» Task brief: Where does the word "this" show up in the records? Copy every line that holds it.

(Source data)
§ §

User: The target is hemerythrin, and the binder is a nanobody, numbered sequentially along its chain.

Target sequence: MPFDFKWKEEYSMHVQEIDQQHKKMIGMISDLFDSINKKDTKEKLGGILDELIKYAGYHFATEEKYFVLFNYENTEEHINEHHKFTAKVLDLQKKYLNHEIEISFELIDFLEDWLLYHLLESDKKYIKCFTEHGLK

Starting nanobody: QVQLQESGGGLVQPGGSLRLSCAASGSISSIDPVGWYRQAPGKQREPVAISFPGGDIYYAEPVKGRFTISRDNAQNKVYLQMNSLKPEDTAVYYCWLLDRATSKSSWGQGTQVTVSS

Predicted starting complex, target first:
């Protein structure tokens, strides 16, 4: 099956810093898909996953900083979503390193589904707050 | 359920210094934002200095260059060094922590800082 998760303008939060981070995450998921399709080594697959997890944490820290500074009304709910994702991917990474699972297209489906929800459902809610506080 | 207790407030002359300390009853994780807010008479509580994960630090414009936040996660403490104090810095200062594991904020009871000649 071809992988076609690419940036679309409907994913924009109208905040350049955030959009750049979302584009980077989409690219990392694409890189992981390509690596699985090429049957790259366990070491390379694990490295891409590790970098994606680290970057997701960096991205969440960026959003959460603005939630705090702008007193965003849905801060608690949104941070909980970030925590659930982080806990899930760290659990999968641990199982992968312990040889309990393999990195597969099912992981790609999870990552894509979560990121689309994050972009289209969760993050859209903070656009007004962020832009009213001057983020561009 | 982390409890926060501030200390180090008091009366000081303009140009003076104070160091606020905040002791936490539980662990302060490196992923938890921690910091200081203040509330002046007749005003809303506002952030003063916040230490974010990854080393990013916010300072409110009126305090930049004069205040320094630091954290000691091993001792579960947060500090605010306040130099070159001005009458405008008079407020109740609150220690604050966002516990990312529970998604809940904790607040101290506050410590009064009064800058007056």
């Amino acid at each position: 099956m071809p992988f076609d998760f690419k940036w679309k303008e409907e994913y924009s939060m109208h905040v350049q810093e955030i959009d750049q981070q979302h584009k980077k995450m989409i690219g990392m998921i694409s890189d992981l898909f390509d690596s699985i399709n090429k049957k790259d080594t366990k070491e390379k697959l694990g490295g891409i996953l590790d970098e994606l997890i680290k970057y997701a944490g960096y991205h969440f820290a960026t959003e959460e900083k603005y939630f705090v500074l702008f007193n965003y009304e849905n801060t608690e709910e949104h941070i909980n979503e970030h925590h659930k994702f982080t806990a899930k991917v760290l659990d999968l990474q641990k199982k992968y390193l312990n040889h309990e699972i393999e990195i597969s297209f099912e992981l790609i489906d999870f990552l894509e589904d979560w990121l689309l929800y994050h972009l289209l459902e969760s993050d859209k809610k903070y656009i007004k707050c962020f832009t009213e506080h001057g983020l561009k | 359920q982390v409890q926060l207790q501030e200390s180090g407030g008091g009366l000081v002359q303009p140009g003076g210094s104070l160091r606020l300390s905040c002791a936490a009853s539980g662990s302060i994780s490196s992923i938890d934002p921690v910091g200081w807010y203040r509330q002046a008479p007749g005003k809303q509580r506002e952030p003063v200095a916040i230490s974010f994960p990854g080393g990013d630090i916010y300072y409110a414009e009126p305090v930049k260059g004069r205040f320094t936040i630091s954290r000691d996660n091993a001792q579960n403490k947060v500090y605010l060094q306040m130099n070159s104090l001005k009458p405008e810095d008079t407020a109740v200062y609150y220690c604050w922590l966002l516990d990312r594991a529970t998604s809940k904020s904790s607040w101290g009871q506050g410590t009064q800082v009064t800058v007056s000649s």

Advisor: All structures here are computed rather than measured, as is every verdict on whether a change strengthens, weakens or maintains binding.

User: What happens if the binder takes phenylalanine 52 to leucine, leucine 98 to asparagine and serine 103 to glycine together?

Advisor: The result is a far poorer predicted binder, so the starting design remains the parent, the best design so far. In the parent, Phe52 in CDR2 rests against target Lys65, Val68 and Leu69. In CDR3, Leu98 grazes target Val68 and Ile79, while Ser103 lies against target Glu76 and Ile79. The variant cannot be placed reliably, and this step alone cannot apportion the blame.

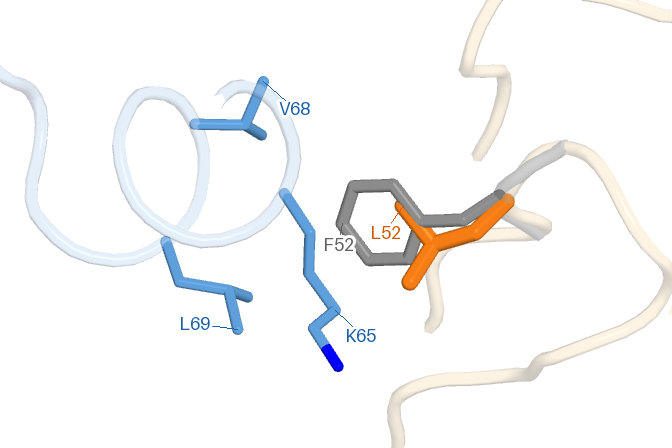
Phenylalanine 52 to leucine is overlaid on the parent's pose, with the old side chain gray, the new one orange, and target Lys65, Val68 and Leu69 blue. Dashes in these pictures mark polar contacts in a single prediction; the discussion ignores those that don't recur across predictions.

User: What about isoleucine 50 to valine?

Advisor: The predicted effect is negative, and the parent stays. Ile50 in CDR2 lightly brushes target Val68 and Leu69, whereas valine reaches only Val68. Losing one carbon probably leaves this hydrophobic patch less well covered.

§ §

» Written response:
Advisor: The result is a far poorer predicted binder, so the starting design remains the parent, the best design so far. In the parent, Phe52 in CDR2 rests against target Lys65, Val68 and Leu69. In CDR3, Leu98 grazes target Val68 and Ile79, while Ser103 lies against target Glu76 and Ile79. The variant cannot be placed reliably, and this step alone cannot apportion the blame.
Advisor: The predicted effect is negative, and the parent stays. Ile50 in CDR2 lightly brushes target Val68 and Leu69, whereas valine reaches only Val68. Losing one carbon probably leaves this hydrophobic patch less well covered.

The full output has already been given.